On 9/20/19 3:36 AM, Kevin Wolf wrote:
> I/O error inserted by blkdebug can be one-off or permanent, but since it
> also supports using a small state machine, I think you should already be
> able to configure your errors that are corrected by a rewrite, too, even
> if there is no explicit support for this yet (I guess we could add it if
> it turned out to be much easier to use).

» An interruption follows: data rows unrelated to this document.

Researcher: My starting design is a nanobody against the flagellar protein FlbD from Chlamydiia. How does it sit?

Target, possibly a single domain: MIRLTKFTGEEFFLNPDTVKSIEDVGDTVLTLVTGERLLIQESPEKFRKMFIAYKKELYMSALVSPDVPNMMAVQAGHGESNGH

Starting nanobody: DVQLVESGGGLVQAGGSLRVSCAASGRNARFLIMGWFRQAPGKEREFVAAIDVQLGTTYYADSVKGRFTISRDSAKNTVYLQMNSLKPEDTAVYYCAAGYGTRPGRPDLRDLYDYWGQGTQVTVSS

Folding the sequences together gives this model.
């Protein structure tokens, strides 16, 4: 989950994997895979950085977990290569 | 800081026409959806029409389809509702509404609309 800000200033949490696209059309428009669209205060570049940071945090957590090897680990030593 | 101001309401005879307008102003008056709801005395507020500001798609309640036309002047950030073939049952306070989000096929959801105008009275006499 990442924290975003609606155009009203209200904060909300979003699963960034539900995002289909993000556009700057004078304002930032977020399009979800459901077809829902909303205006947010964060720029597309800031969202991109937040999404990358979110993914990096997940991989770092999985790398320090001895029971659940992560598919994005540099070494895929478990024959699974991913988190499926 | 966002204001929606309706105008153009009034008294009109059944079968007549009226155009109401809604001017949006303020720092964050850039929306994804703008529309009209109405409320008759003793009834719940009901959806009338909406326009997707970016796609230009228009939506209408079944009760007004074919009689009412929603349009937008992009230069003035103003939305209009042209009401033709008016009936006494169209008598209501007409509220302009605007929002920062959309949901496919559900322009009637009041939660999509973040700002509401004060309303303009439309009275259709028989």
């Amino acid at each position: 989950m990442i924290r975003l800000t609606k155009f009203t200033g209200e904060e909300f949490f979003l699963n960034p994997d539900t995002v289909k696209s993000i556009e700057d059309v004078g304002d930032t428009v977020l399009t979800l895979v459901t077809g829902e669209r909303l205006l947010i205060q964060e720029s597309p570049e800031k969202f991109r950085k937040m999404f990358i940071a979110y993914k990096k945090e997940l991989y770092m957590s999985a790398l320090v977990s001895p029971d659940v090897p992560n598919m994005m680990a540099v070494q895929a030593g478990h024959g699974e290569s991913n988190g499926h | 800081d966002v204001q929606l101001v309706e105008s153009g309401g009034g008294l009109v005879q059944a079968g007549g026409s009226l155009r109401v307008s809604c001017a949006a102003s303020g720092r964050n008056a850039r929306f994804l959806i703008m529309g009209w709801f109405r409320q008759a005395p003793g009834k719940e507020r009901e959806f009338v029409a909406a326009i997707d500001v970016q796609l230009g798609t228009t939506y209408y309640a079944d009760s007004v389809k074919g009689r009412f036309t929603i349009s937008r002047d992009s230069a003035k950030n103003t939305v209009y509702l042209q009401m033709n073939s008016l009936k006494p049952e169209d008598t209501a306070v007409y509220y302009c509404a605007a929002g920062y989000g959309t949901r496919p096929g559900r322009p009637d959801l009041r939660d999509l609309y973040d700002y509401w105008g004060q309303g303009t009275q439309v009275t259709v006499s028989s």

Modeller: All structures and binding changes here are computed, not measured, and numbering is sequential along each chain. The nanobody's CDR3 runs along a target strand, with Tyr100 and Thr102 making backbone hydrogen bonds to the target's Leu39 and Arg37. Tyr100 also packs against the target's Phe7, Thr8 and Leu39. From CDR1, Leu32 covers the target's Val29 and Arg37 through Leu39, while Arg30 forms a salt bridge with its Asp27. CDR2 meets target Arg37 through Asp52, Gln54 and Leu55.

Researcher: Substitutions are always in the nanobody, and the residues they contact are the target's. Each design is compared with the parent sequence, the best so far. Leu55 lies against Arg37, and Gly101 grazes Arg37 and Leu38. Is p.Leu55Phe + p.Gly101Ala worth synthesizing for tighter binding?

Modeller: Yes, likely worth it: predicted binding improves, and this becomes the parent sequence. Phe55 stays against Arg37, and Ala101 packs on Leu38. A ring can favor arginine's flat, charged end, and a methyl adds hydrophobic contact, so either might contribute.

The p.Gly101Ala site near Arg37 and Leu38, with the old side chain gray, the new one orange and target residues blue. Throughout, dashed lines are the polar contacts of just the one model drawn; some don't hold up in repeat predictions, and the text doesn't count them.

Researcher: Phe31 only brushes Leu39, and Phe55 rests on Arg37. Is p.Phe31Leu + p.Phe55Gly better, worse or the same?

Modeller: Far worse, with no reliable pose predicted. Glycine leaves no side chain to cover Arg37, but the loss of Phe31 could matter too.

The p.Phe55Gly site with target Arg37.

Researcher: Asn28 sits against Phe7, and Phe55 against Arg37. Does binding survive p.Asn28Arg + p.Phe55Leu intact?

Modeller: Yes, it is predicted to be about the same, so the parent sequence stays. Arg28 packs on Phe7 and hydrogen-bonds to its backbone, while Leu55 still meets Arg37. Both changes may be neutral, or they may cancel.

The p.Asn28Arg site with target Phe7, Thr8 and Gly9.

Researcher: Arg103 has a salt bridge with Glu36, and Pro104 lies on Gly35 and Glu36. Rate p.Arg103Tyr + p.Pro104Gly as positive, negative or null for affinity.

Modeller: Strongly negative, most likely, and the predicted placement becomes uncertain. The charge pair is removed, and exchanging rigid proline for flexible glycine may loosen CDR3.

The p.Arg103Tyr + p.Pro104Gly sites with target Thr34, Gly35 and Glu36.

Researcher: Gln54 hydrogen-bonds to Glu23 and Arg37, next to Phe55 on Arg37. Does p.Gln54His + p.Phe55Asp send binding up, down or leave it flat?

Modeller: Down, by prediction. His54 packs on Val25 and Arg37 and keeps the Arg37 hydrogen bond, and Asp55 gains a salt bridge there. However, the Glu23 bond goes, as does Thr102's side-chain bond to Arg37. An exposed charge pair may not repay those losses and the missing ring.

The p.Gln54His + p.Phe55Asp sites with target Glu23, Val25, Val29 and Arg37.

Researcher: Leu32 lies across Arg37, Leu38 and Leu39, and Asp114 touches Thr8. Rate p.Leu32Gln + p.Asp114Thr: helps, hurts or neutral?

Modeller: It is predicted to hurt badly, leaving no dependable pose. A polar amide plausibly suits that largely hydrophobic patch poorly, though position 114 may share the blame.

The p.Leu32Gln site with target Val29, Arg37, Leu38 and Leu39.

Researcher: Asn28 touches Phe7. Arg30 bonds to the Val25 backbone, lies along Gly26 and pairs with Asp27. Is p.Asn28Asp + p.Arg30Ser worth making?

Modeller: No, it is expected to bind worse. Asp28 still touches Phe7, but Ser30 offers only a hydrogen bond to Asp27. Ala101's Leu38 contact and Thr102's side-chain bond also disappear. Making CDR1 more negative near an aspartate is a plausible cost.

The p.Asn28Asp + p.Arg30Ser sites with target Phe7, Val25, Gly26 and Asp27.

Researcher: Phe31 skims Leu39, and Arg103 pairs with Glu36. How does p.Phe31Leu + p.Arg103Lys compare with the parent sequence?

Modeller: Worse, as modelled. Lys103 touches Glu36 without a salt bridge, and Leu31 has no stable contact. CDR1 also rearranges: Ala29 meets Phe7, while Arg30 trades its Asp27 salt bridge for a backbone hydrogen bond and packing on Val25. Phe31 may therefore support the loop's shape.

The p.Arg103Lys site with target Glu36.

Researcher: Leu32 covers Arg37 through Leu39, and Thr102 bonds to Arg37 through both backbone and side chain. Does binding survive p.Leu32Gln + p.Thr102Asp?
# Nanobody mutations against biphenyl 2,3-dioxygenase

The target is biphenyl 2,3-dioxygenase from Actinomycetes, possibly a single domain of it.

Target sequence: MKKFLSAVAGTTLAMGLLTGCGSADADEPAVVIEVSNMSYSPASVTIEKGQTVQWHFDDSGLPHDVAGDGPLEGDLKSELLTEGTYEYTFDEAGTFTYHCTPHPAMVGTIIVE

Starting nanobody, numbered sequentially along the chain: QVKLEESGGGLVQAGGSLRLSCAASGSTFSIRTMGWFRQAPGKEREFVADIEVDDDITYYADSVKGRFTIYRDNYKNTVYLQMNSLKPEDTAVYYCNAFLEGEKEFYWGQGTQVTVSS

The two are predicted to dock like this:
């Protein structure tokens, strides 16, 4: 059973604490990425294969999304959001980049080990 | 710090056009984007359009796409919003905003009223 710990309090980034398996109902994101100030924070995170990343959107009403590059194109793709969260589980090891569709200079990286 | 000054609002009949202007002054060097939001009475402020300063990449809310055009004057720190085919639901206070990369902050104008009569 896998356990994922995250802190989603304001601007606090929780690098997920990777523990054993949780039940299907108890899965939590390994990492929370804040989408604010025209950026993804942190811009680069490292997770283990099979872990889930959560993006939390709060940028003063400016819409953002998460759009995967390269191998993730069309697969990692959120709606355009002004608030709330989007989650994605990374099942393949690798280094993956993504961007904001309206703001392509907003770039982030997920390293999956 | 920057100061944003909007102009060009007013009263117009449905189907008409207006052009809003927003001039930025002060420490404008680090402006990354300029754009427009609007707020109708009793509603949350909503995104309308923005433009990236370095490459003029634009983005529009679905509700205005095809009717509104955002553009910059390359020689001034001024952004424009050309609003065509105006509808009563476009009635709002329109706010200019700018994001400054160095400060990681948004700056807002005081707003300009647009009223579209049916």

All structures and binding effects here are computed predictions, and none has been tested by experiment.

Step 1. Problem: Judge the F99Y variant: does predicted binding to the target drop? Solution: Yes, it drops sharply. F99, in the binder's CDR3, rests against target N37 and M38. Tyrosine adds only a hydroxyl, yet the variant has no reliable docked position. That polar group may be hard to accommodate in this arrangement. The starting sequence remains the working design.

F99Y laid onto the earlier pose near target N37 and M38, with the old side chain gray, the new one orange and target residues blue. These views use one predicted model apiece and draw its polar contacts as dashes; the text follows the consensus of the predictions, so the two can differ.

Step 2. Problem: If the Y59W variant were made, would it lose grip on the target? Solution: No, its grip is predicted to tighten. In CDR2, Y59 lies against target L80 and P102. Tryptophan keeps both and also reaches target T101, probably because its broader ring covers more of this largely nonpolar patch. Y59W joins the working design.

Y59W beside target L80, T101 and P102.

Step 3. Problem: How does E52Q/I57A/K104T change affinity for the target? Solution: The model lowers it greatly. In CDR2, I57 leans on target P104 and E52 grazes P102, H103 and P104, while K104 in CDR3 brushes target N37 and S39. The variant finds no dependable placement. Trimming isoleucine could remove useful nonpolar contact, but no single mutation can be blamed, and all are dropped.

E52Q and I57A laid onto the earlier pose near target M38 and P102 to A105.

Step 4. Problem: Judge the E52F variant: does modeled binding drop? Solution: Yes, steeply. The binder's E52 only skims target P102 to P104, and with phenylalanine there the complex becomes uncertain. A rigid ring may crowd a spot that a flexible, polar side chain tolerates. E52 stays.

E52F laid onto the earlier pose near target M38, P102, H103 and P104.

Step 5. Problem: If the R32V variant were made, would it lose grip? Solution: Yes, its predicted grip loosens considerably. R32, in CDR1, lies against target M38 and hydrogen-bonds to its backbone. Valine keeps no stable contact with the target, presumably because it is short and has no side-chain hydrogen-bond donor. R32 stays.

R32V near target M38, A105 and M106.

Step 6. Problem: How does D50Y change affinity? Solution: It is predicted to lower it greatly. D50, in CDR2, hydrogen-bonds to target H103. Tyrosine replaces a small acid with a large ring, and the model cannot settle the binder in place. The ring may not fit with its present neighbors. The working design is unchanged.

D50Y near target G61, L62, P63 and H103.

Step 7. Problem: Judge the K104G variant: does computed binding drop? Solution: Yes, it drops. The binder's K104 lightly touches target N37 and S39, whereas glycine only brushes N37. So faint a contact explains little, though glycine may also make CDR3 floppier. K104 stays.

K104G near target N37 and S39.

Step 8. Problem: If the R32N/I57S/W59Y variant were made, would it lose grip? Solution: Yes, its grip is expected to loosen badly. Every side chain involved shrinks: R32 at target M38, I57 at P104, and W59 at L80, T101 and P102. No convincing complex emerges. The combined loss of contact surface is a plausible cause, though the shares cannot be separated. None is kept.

One thing I thought about is the feasibility of having a callback for
these errors across qapi.  For example you could register a sector for a
read/write/both and when that operation occurs you would block IO, send
the sector number and associated data across qapi for test code to do
something with it and respond allowing the operation to continue
successfully or by returning an error determined by the external test
code to be propagated to guest.

This would allow the logic to be outside of QEMU.  So for example in the
re-write case the test code could remove the error when it gets the
write, instead of having that logic embedded in QEMU itself.

Thoughts?

> The one thing I see in your series that we can't currently provide this
> way is the exact sector number where the error happened. If you read
> from sector 32 to 64 and there is an error configured for sector 50, you
> just see that the whole request is failing.

Also depending on the device type the data behavior can be different
too.  For SCSI devices I believe the specification states that the data
leading up to the sector in error is transferred to the initiator.  For
ATA I believe this is not true.  My code doesn't model this correctly.
I generated the error before any data was transferred.

I'm thinking changes in blkdebug will need to be done to handle this too?

> I also wonder why you had to write low-level error handling code instead
> of calling the existing error functions. If the existing functions don't
> give the right result in error cases, shouldn't they be fixed anyway?

I would think so too.  I'm using error constants that already exist, but
apparently are not being used anywhere else.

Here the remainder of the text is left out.